YOUR GOAL – Look below for the line that has "L52H and R54W laid"; output exactly from it through the line that has "R54E beside target Asp33, Tyr53 and Arg55.", and leave the pictures out.

SUPPLIED INFORMATION –
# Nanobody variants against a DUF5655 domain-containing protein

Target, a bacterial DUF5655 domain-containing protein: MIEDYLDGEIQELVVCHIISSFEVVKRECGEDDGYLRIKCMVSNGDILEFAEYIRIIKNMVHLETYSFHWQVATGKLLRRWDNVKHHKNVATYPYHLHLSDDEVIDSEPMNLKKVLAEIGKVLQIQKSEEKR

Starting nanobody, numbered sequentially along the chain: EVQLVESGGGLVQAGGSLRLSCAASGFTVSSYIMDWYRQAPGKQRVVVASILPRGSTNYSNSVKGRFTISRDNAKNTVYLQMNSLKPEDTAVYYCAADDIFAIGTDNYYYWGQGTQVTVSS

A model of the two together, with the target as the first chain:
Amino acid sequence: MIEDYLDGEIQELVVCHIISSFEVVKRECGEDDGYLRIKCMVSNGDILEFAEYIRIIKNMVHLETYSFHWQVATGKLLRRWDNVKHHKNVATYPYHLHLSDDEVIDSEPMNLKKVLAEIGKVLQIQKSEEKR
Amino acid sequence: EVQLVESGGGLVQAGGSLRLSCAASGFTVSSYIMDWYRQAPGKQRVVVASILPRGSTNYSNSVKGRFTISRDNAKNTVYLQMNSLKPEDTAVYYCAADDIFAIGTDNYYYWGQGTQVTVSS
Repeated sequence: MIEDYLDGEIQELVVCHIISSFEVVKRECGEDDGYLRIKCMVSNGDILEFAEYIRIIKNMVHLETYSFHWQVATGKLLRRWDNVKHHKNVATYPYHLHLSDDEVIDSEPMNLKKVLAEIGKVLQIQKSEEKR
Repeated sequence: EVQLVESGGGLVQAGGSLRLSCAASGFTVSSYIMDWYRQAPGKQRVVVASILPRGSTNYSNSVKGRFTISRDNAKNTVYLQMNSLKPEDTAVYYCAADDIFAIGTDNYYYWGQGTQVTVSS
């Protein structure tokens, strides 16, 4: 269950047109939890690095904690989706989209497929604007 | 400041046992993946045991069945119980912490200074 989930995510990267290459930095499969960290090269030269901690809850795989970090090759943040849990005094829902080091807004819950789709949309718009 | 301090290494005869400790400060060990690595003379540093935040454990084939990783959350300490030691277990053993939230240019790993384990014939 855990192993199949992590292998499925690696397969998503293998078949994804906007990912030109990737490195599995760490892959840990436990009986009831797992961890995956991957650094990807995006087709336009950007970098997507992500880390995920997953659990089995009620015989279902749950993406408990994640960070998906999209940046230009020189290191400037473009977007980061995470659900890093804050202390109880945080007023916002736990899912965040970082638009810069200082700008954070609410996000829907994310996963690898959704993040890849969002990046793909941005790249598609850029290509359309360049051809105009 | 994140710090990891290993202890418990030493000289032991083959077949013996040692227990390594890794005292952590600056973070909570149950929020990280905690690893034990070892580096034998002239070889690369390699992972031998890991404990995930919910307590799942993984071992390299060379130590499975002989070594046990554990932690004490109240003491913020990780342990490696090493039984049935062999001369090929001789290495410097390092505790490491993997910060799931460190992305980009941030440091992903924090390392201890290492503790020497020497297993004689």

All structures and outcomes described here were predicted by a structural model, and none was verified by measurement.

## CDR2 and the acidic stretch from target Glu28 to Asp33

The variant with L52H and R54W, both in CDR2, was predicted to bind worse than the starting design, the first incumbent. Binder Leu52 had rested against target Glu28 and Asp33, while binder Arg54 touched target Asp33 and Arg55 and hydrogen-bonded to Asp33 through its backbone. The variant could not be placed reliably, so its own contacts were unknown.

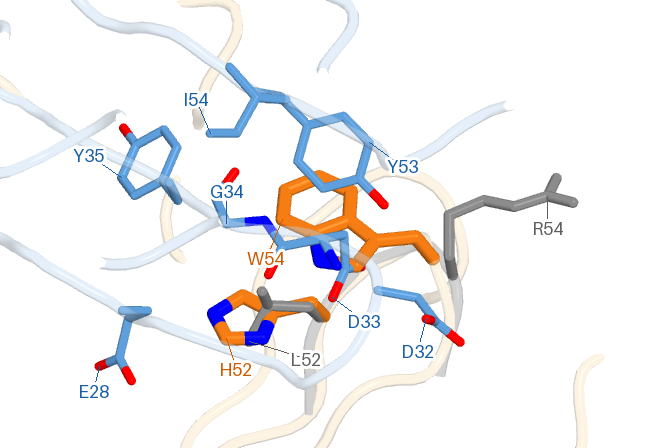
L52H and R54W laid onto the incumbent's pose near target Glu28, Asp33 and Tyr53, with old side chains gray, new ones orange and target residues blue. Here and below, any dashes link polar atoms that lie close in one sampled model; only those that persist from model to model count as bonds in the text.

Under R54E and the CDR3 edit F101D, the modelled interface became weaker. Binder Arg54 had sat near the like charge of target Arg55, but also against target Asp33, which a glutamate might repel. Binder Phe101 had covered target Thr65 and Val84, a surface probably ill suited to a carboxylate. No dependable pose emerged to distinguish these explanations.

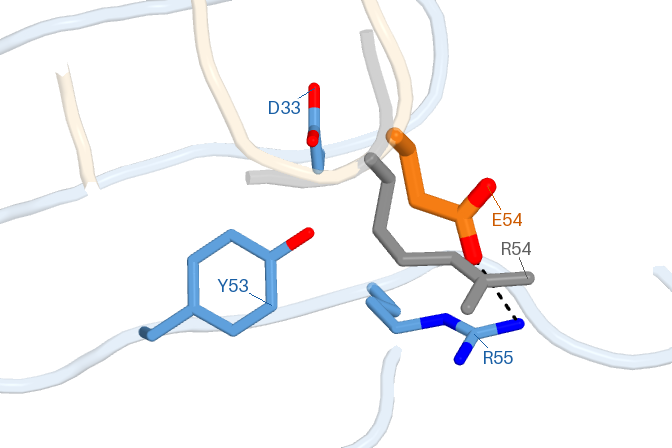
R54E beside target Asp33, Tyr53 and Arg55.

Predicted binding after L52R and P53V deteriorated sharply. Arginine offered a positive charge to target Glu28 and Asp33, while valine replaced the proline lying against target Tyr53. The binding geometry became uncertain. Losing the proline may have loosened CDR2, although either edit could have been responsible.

YOUR SOLUTION –
L52H and R54W laid onto the incumbent's pose near target Glu28, Asp33 and Tyr53, with old side chains gray, new ones orange and target residues blue. Here and below, any dashes link polar atoms that lie close in one sampled model; only those that persist from model to model count as bonds in the text.

Under R54E and the CDR3 edit F101D, the modelled interface became weaker. Binder Arg54 had sat near the like charge of target Arg55, but also against target Asp33, which a glutamate might repel. Binder Phe101 had covered target Thr65 and Val84, a surface probably ill suited to a carboxylate. No dependable pose emerged to distinguish these explanations.

R54E beside target Asp33, Tyr53 and Arg55.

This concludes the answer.